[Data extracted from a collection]
──────────────────────────────

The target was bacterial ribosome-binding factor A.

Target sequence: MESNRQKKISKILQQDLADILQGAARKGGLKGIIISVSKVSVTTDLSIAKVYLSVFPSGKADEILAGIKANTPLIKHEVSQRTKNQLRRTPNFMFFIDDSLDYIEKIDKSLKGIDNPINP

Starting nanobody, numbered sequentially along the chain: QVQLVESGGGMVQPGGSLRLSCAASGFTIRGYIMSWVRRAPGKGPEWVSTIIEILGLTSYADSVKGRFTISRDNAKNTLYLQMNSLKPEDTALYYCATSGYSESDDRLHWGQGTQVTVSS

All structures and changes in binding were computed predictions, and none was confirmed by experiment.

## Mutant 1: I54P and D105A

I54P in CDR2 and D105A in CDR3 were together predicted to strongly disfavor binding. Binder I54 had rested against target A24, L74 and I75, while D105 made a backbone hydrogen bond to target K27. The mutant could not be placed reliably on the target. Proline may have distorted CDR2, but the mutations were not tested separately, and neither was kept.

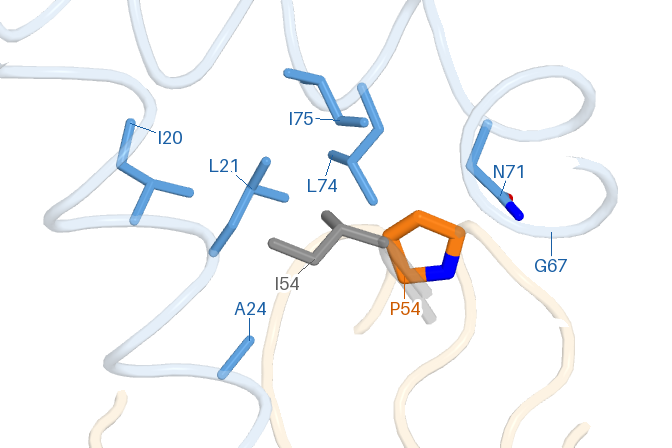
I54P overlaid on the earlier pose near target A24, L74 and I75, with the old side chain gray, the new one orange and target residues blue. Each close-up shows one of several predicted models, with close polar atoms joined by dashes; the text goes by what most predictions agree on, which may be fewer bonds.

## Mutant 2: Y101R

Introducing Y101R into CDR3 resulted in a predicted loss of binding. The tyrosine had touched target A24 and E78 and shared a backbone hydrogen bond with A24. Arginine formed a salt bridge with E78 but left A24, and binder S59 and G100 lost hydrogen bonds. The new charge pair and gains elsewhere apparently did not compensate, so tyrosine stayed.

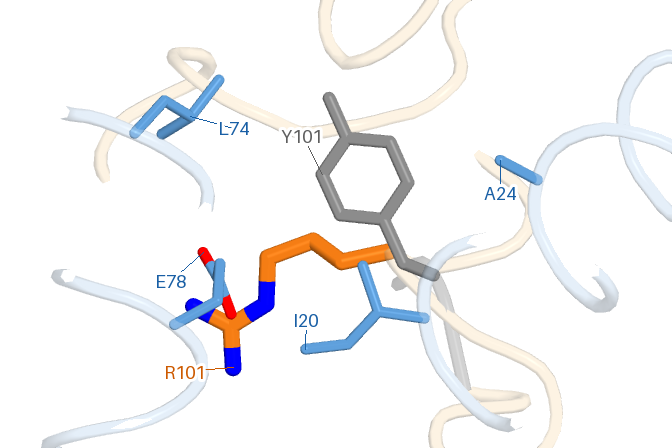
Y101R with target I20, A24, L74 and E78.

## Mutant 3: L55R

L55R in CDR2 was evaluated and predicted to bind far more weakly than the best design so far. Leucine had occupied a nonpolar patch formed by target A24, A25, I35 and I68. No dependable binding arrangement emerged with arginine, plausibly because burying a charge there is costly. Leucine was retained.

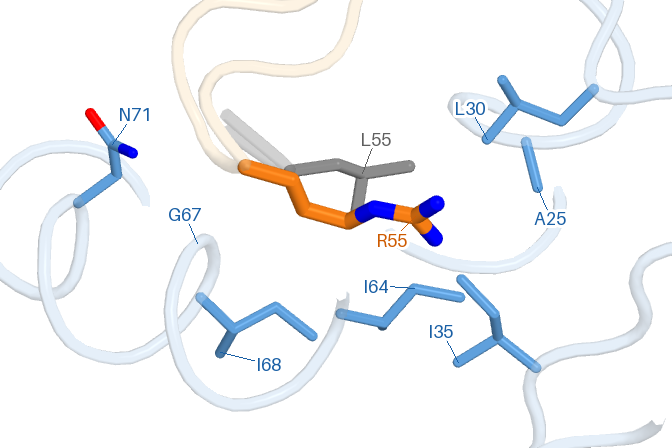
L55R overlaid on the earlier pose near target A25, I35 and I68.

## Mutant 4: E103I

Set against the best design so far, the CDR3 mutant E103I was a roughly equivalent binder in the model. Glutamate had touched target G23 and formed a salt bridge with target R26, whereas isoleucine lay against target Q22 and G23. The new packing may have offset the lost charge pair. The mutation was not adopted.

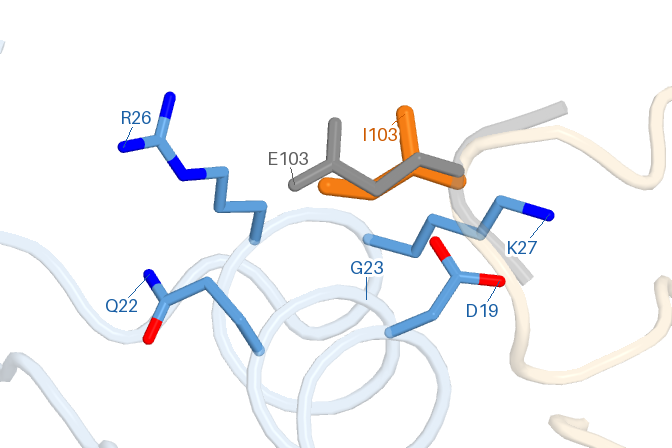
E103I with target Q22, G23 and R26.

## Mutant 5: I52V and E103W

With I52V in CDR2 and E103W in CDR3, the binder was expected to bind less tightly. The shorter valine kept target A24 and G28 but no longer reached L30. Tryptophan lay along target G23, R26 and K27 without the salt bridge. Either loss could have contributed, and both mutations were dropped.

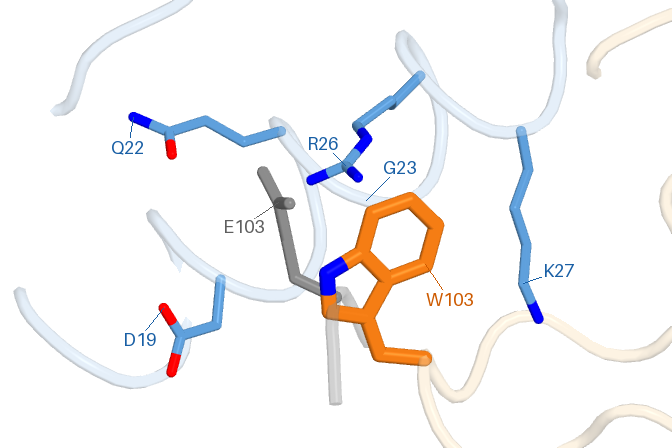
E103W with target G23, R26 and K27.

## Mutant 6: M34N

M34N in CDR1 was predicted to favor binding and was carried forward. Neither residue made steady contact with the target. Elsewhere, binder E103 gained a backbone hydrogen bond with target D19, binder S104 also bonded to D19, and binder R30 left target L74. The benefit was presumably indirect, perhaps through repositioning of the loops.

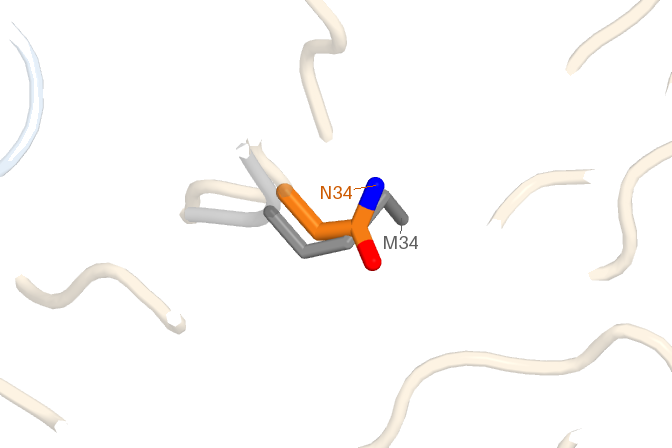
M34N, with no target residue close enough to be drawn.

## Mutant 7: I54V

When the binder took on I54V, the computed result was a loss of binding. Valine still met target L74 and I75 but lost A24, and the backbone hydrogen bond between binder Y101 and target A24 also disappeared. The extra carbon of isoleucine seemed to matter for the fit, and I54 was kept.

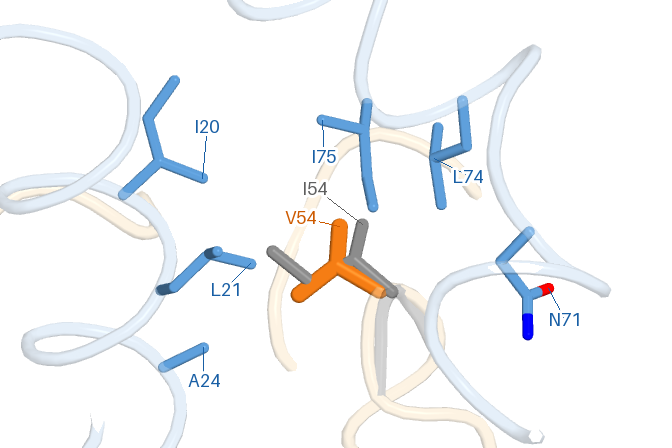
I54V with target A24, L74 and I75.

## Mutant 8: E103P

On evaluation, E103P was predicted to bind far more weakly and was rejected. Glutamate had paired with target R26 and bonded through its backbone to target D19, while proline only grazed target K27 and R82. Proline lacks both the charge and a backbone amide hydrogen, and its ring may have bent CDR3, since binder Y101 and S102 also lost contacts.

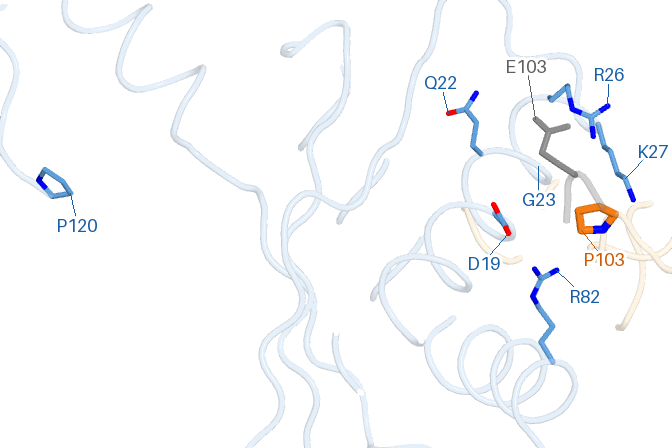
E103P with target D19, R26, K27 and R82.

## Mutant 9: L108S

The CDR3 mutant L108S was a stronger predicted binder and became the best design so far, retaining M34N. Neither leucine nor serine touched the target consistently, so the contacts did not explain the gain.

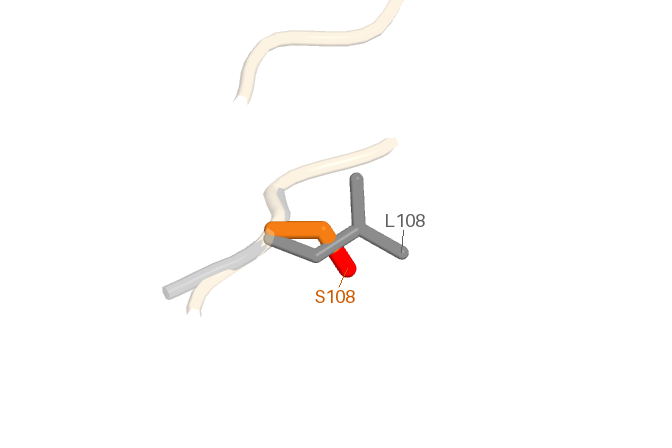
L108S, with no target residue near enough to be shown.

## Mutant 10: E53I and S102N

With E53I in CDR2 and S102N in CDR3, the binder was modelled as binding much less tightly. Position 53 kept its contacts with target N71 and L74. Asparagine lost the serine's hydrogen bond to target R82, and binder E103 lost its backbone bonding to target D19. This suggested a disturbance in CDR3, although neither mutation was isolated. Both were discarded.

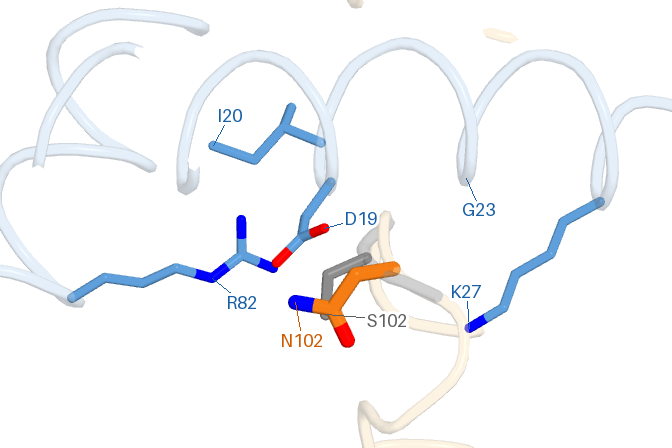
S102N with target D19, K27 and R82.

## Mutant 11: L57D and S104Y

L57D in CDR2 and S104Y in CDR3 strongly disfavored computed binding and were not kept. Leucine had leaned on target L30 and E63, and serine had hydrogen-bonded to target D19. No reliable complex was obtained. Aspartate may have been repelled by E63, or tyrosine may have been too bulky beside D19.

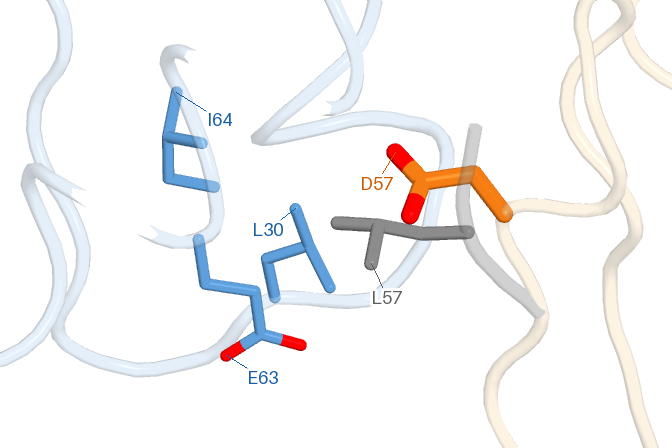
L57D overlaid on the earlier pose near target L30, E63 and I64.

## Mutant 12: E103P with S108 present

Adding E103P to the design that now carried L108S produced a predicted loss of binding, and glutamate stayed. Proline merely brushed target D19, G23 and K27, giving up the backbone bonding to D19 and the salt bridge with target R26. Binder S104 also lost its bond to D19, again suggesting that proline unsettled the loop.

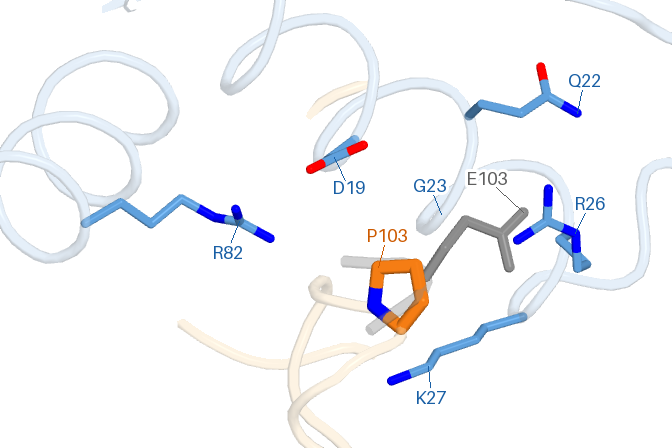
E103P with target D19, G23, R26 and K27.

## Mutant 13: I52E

──────────────────────────────

## The task
Copy every line from the records that holds the string "near".

## Problem solution
I54P overlaid on the earlier pose near target A24, L74 and I75, with the old side chain gray, the new one orange and target residues blue. Each close-up shows one of several predicted models, with close polar atoms joined by dashes; the text goes by what most predictions agree on, which may be fewer bonds.
L55R overlaid on the earlier pose near target A25, I35 and I68.
L108S, with no target residue near enough to be shown.
L57D overlaid on the earlier pose near target L30, E63 and I64.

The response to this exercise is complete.